Собственно матери главного героя — именно её играет Инна Михайловна — на экране не так уж много, но, посмотрев «Курьера» уже неоднократно, понимаешь, что прелесть его — далеко не только в программном финале и в монологе Меньшова про банку сгущёнки, но и в скромной истории очередной чуриковской несчастной жертвенной женщины, аккуратно вписанной в общий контекст: не только в «Жил на свете козёл», но и в «Земле в иллюминаторе», которую мама с сыном напевают под расстроенную гитару. 

«Ребро Адама» (1990) 

кадр из фильма
кадр из фильма
Фильм Вячеслава Криштофовича, вроде бы, снят не совсем о том же, о чём «Курьер», но, тем не менее, что-то интонационно сближает обе ленты: вроде бы мрачные, но при этом и светлые, и снятые со столь низким процентом «чернухи», сколь это вообще было возможно в эту непростую и для страны, и, понятно, для местного кинематографа эпоху. Из сценария «Ребра» можно было бы сваять настоящий кошмар: тут и парализованная старуха, и подростковая беременность — есть где разгуляться; а получилась почти что «лирическая комедия», при том, что этот сугубо советский жанр уже успел прийти к 1990-му году в такую же негодность, как сам разваливающийся Союз. 
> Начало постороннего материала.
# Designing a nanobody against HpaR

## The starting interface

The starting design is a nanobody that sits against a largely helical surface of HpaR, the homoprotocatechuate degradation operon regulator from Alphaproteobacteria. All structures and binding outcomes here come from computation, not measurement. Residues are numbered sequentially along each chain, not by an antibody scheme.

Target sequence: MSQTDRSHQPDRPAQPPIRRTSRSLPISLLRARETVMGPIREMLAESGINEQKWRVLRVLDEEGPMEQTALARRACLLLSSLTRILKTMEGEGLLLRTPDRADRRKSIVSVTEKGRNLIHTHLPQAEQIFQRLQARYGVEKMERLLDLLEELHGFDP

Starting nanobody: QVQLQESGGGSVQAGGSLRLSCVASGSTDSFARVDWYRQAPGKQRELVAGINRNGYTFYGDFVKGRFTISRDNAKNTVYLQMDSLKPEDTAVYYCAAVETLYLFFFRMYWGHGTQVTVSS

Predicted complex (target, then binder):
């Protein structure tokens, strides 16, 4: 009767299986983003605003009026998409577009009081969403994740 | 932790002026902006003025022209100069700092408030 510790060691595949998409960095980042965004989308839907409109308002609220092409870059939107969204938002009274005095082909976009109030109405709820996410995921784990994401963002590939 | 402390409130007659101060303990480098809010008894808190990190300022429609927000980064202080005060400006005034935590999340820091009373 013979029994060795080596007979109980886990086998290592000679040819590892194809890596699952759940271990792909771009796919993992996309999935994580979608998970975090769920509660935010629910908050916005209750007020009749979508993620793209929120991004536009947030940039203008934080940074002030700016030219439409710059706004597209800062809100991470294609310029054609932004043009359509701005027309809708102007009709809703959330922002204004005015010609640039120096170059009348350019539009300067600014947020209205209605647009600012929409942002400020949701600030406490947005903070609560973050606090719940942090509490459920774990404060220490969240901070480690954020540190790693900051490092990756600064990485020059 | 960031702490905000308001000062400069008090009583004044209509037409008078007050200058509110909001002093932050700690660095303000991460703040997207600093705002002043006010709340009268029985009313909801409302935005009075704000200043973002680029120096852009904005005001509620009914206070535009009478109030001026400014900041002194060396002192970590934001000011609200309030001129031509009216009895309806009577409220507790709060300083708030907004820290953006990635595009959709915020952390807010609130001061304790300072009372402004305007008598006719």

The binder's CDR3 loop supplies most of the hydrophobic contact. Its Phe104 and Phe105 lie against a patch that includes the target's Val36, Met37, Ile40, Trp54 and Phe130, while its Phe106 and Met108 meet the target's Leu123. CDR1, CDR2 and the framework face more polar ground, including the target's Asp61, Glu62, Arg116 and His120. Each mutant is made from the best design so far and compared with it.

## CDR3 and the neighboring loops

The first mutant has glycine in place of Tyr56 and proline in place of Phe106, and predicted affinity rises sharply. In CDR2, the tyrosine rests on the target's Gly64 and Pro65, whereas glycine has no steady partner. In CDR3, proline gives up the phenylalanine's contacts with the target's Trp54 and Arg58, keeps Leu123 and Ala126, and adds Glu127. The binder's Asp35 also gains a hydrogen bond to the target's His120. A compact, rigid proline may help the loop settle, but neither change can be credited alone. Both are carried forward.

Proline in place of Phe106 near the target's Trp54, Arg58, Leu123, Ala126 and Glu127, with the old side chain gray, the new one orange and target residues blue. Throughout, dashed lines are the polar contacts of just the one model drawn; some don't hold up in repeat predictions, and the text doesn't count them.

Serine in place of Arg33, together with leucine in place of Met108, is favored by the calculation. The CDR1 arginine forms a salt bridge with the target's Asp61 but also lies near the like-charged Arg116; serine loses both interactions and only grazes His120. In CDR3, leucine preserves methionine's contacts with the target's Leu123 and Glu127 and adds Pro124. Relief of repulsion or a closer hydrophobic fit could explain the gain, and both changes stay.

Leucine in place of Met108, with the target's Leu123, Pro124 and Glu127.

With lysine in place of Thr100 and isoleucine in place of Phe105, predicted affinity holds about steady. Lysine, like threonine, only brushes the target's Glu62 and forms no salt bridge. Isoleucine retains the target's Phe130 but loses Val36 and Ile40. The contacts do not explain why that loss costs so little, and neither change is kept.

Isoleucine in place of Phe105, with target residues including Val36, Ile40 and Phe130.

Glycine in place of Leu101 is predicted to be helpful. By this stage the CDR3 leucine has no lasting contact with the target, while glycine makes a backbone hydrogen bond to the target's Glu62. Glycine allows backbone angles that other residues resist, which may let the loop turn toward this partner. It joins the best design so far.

«Ребро Адама» — это камерная пьеса об уединенном женском мирке, в котором всё не слава богу; Чуриковой досталась наиболее ответственная роль — она отвечает здесь за «среднее поколение», которое тянет за собой целый воз, набитый бывшими мужьями и кошмарами бесконечного общежития. Это повод для небольшой истерики время от времени, но не для отчаяния. Да и сам фильм, как ни понимай его почти что мистическую концовку после долгого застольного балагана, пусть и пытается казаться безнадёжным, а получился всё равно добрым — не плевком в адрес застойного и перестроечного быта, а неожиданным и робким признанием в любви всему тому, что люди в нём изыскивали хорошего. 

«Курочка Ряба» (1994) 

кадр из фильма
кадр из фильма
Совсем другим тоном — раздражённым, срывающимся на крик — встретил наступление новой эпохи Андрей Кончаловский, только-только вернувшийся из Соединенных Штатов, чтобы дорисовать мрачный и малоприятный эпилог к судьбе своей давней героини. Деревенскую хромоножку Асю сыграла в «Истории Аси Клячиной, которая любила, да не вышла замуж» Ия Саввина — тот фильм был одним из первых в карьере режиссёра, светлым и красивым, почти импрессионистичным по характеру исполнения. «Курочка Ряба» же — это злобный трагифарс, в рамках которого эксцентрическая манера Чуриковой, пожалуй, даже уместнее, чем искренняя манера Саввиной, отказавшейся от роли по прочтении сценария. 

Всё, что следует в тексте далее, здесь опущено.